白敬亭道:“唯今之计,看来只能向沈先生借三百万两白银,剩下的向钱庄借了。”
马道道:“向钱庄借银子,可是要付出大笔利银的,两百五十万两以一年为限,至少要付出十多万的利银。”
韩震道:“虽然付些利银,但看来也只能如此了。”
“你们认为这件事情是借银子这么简单吗,我们与沈从定下了借五百五十万两白银,并拿出相应抵押物,可现在却改口只借三百万两银,若你们是沈从,你们会怎么想,只怕会轻视了我们,这样或也无妨,可若是他一气之下不与我们合作了?”

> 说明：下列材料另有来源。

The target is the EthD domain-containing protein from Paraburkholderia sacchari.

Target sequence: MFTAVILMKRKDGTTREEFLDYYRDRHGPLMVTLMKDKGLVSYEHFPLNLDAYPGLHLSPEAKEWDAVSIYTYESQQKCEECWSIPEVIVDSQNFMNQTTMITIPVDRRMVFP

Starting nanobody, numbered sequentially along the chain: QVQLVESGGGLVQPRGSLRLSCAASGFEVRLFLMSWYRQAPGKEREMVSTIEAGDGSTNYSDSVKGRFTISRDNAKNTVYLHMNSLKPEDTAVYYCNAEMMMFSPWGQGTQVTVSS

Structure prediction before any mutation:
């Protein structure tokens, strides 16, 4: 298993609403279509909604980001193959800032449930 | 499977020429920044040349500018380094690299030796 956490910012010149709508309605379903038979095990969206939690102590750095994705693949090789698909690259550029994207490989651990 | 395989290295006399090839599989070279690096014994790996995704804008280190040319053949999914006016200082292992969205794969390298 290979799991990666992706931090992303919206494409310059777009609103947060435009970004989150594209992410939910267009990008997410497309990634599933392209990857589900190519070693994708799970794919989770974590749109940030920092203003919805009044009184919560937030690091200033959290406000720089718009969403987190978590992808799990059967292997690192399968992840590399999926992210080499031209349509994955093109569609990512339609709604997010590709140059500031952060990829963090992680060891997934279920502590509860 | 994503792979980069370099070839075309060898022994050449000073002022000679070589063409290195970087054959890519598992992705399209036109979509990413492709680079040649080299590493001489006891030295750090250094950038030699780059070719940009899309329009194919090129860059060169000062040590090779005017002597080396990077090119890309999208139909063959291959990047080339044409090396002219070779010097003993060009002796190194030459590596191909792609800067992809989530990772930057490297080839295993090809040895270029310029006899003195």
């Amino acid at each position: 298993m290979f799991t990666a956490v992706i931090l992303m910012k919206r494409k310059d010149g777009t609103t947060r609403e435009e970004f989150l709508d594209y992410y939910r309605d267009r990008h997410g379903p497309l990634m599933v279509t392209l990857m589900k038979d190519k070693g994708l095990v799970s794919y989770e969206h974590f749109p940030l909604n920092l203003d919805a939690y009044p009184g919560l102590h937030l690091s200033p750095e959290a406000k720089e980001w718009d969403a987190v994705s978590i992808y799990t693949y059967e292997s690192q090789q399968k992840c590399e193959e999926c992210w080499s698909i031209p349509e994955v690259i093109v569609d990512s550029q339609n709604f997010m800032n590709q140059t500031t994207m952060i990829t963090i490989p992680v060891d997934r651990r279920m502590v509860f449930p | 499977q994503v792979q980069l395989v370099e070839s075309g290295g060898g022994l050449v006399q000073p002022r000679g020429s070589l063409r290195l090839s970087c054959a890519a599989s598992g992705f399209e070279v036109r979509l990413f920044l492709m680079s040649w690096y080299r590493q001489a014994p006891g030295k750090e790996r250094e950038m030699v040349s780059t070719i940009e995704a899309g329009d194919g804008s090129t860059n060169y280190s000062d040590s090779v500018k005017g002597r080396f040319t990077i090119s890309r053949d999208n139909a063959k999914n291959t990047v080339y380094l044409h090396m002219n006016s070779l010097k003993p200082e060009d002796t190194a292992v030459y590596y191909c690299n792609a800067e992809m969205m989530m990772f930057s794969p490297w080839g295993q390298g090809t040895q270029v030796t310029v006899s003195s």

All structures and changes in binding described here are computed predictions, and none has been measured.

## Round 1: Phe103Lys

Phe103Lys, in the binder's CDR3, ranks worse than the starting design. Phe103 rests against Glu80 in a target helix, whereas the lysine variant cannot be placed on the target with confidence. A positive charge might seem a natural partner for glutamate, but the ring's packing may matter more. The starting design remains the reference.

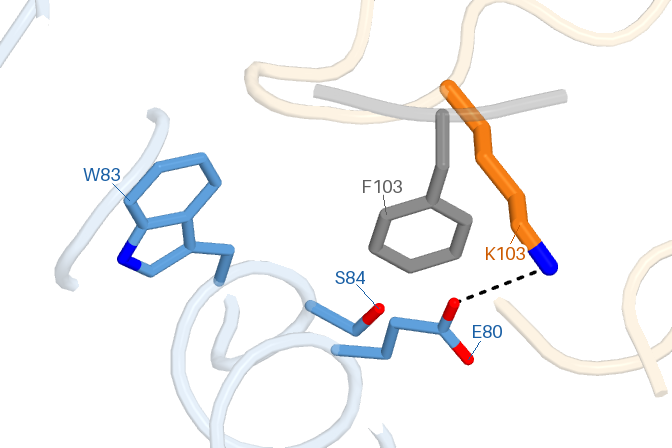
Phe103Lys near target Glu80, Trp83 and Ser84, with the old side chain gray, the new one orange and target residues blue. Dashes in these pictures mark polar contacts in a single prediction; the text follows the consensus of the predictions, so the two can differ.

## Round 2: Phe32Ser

秦海不禁冷哼着,显然对三人的主意不满,当然不能对白敬亭发作,只好对韩震和马道来了。
白敬亭也知道这是下策,于情于理都说不过去。
他道:“依师爷之意又当如何?”
秦海道:“刚刚我倒是想起一件事情来此事若成,我们便不需要再拿出剩下的抵押物了。”
“何事?”白敬亭三人相问。
秦海道:“我想起林家男儿郎酒销售火爆的原因,无非是林英男向陈朝求婚,从而引发了轰动。当然,这或许只是陈朝的无心之举,但是我们为何不能以此为鉴,策化一场这样的事情呢。”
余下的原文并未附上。